The power of coalitions, Batma says, is gathering many together to fight for a common cause.
“At the beginning, everyone was going to public hearings, screaming about their own problems, saying. ‘Give me, give me.’ What we’ve been teaching in our coalition is that the budget is not rubber that can be expanded. We need to work with the resources we have. Firstly, we teach our coalition members to fully understand the budget.”
Then, the coalition teaches the members how to prioritize the really important issues, put others on the back burner for a time, and even give the government recommendations on how to fund those top priorities. “We’re teaching them to have a conversation together, prepare together and give each one a role. Before it was chaos. Now we have a strategy.”
Although the coalition has notched many successes, and now includes 50 NGOs and other groups dedicated to the cause, there is still plenty of work left to be done. “Health care services should be free and accessible for everyone. We have a really poor population and people are selling their houses to cover their health care expenses,” Batma said.
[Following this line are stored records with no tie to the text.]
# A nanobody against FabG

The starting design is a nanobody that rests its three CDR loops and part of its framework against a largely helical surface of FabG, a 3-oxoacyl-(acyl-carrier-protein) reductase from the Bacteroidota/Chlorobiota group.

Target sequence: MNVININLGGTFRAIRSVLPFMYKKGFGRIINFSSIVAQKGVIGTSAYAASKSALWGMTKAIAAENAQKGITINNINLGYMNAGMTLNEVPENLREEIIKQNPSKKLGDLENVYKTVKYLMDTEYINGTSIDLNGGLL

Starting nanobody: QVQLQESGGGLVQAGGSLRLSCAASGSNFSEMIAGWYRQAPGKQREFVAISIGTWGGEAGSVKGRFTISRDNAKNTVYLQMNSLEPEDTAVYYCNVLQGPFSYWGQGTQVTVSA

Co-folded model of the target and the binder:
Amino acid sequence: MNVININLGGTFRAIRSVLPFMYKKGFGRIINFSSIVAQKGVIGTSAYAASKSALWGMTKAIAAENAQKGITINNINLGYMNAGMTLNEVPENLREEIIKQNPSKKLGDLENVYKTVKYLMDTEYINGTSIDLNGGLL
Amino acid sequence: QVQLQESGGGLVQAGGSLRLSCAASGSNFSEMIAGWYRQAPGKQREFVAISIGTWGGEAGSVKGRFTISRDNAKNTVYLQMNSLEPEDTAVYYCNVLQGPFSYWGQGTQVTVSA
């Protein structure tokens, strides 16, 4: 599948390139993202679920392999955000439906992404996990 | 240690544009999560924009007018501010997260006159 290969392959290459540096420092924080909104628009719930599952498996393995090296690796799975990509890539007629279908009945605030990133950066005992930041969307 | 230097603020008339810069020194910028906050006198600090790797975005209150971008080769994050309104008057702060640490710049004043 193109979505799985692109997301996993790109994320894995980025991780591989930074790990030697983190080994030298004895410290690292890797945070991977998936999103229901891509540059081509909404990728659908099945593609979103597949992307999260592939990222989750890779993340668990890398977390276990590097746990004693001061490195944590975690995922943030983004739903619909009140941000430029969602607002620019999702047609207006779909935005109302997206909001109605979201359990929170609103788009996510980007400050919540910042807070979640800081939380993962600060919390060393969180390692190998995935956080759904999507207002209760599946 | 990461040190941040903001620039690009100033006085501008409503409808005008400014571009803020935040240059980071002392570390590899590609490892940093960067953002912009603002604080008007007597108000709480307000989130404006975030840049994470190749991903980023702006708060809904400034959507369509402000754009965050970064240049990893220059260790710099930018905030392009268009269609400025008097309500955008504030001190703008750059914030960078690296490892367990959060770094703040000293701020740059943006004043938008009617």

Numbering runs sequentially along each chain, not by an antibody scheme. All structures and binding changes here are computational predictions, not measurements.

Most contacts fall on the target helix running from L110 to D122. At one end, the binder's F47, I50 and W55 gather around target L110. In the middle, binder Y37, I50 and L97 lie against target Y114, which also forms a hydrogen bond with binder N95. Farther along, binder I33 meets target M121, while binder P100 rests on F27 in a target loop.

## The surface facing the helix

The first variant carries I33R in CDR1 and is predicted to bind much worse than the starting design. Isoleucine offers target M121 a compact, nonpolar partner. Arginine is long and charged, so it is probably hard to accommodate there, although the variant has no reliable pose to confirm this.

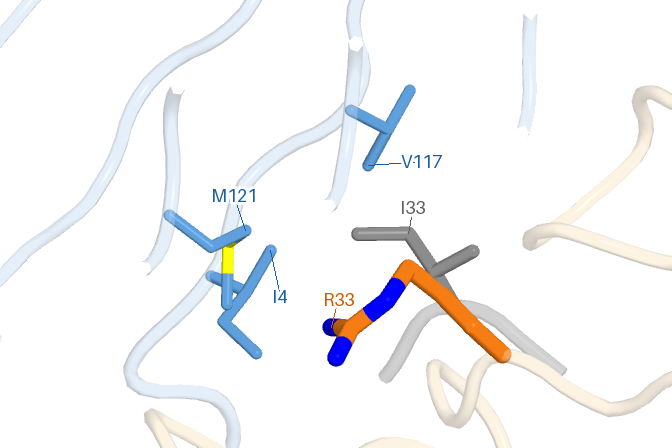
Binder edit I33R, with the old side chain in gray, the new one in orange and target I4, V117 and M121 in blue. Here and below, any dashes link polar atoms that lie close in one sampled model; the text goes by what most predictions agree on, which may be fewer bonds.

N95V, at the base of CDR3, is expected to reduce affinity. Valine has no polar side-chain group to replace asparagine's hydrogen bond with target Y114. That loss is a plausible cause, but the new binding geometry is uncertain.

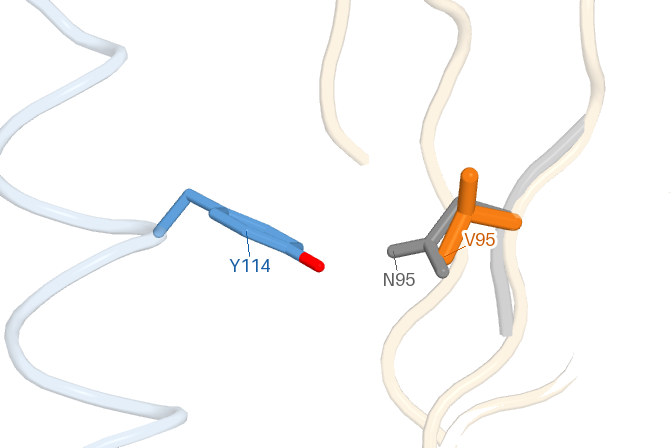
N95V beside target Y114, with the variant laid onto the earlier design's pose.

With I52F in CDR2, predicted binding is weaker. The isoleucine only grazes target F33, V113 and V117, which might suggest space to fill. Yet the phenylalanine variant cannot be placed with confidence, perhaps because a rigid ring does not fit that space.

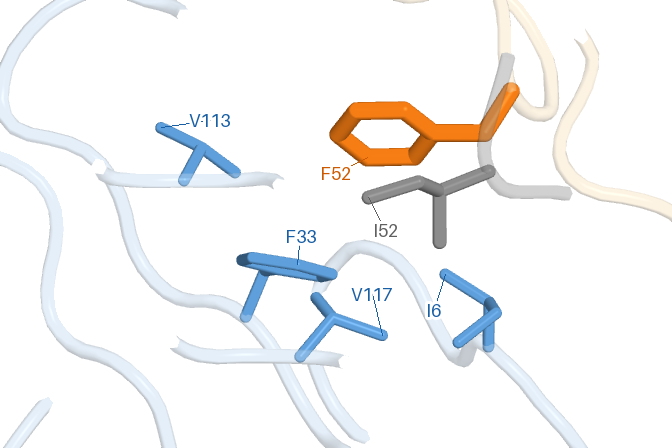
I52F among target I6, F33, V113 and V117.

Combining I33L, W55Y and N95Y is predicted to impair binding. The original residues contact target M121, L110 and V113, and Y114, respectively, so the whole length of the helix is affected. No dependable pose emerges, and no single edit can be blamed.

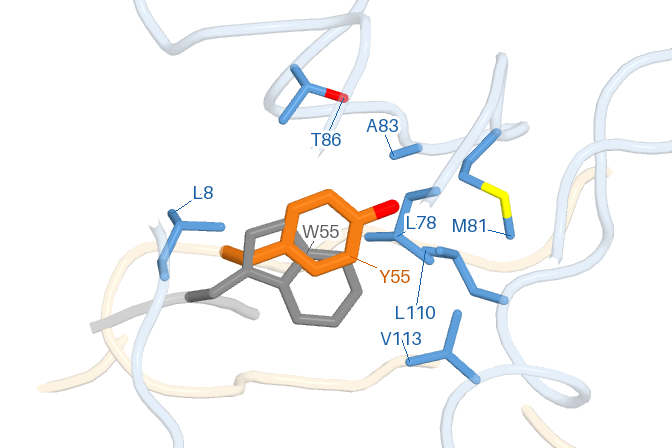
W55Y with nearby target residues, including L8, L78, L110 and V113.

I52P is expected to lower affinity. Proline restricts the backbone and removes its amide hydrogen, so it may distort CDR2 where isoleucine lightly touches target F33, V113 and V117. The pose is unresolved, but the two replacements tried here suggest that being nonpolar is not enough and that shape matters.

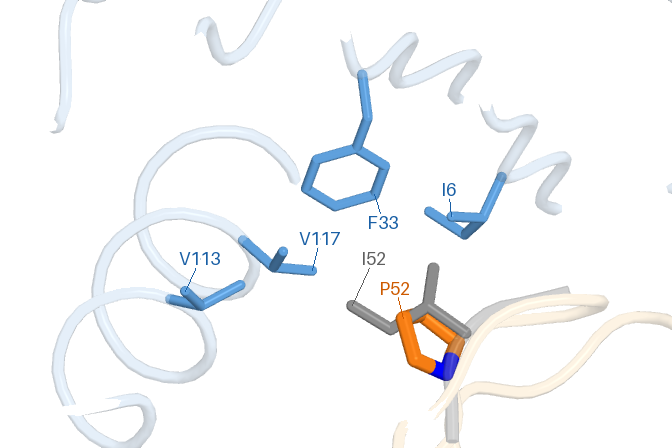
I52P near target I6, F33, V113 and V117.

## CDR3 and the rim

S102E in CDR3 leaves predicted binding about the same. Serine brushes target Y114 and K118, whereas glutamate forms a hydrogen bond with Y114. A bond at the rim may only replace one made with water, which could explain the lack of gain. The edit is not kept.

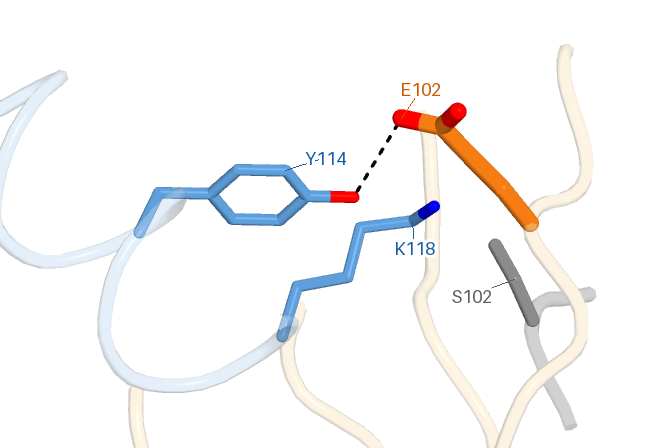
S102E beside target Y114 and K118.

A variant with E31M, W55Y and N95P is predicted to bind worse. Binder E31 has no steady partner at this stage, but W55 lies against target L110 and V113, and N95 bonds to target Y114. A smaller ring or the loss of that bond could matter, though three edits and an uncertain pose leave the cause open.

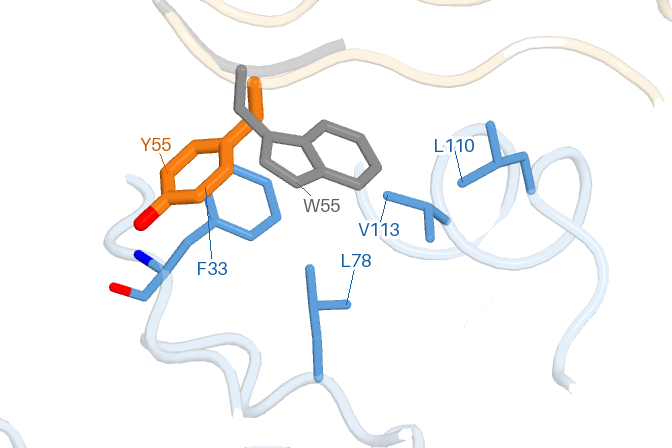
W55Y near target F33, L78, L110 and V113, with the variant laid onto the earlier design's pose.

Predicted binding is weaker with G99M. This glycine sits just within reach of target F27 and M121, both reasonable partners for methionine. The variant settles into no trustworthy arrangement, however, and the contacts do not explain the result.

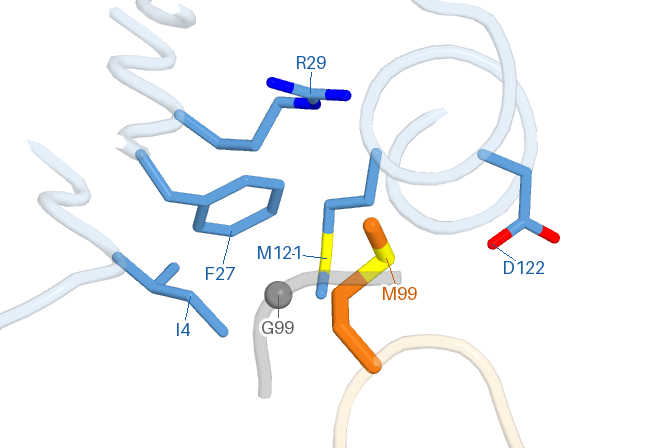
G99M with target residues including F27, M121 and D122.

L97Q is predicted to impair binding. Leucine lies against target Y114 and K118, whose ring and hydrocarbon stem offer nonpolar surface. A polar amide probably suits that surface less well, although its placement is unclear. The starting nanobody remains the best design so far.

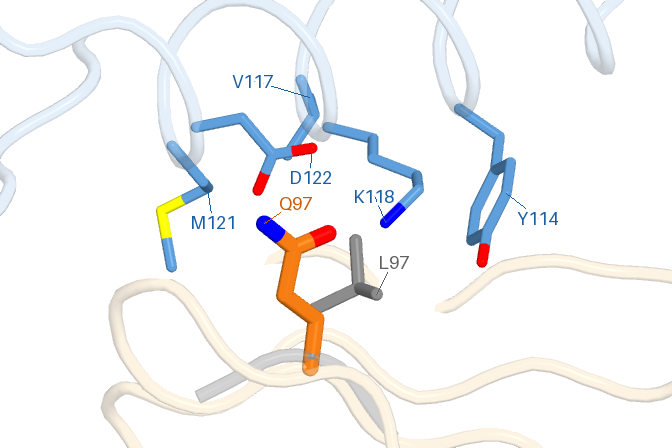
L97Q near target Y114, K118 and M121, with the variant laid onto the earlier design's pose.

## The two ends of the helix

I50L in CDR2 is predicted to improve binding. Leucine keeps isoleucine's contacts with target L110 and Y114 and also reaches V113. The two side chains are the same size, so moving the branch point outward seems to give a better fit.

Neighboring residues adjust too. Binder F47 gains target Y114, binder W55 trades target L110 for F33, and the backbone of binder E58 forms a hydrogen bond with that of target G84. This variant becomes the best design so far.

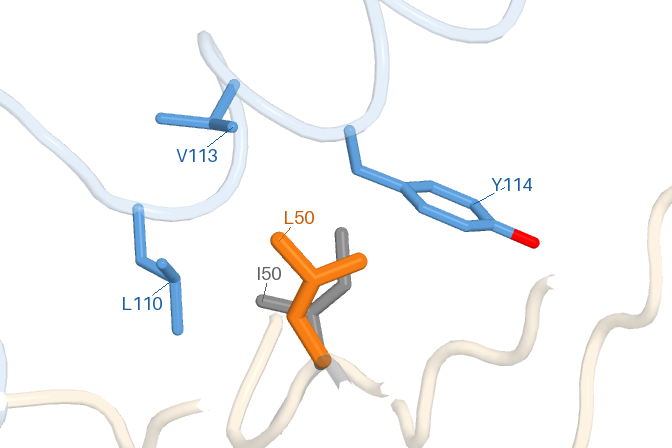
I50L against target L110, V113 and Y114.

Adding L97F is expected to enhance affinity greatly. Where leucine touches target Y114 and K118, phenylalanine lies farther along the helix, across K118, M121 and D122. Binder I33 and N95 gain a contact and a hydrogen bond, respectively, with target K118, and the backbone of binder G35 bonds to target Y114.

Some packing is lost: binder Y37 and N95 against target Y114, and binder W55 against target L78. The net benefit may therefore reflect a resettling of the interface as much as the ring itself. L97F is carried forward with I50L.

The coalition is currently working to harness new technology to monitor the public procurement process, increase the efficiency of budget analysis and is finalizing an application, baa.kg, to use analytical models in real time. “It will allow fast analysis and understanding of the budget. We need information to have proof and conclusions. In the past, we had to go to the portal and make an official requisition for information and then wait to hear back. With this model, we get the information much quicker,” Batma said.
The road ahead
Although Batma is long retired from her state medical job and hopes more young people will take on the work she and her colleagues have spent so many years on moving forward, she is still driven to keep working with the coalition (“learning, learning and more learning”) to help make a brighter future for the people it serves.
Holding her cat, Dayra, (which loosely translates to ‘giving happiness’), she reminisces about the time in fourth grade, when she was chosen to spend a year studying ballet in what was then Leningrad. That exposure to opera, to classical music and dance struck a chord in her back then and helps her to this day. “Music helps us to be optimistic. Music, dance, flowers, and animals are an inspiration.” she says.
After all these years of advocacy, what would Batma view as success when she finally hands her work over to successors? “Success will be that our health sector is transparent, open, and fair for everyone. It would mean that ordinary people – patients, citizens, know our rights in the health sector and how to use these rights. That would be the ultimate success for me.”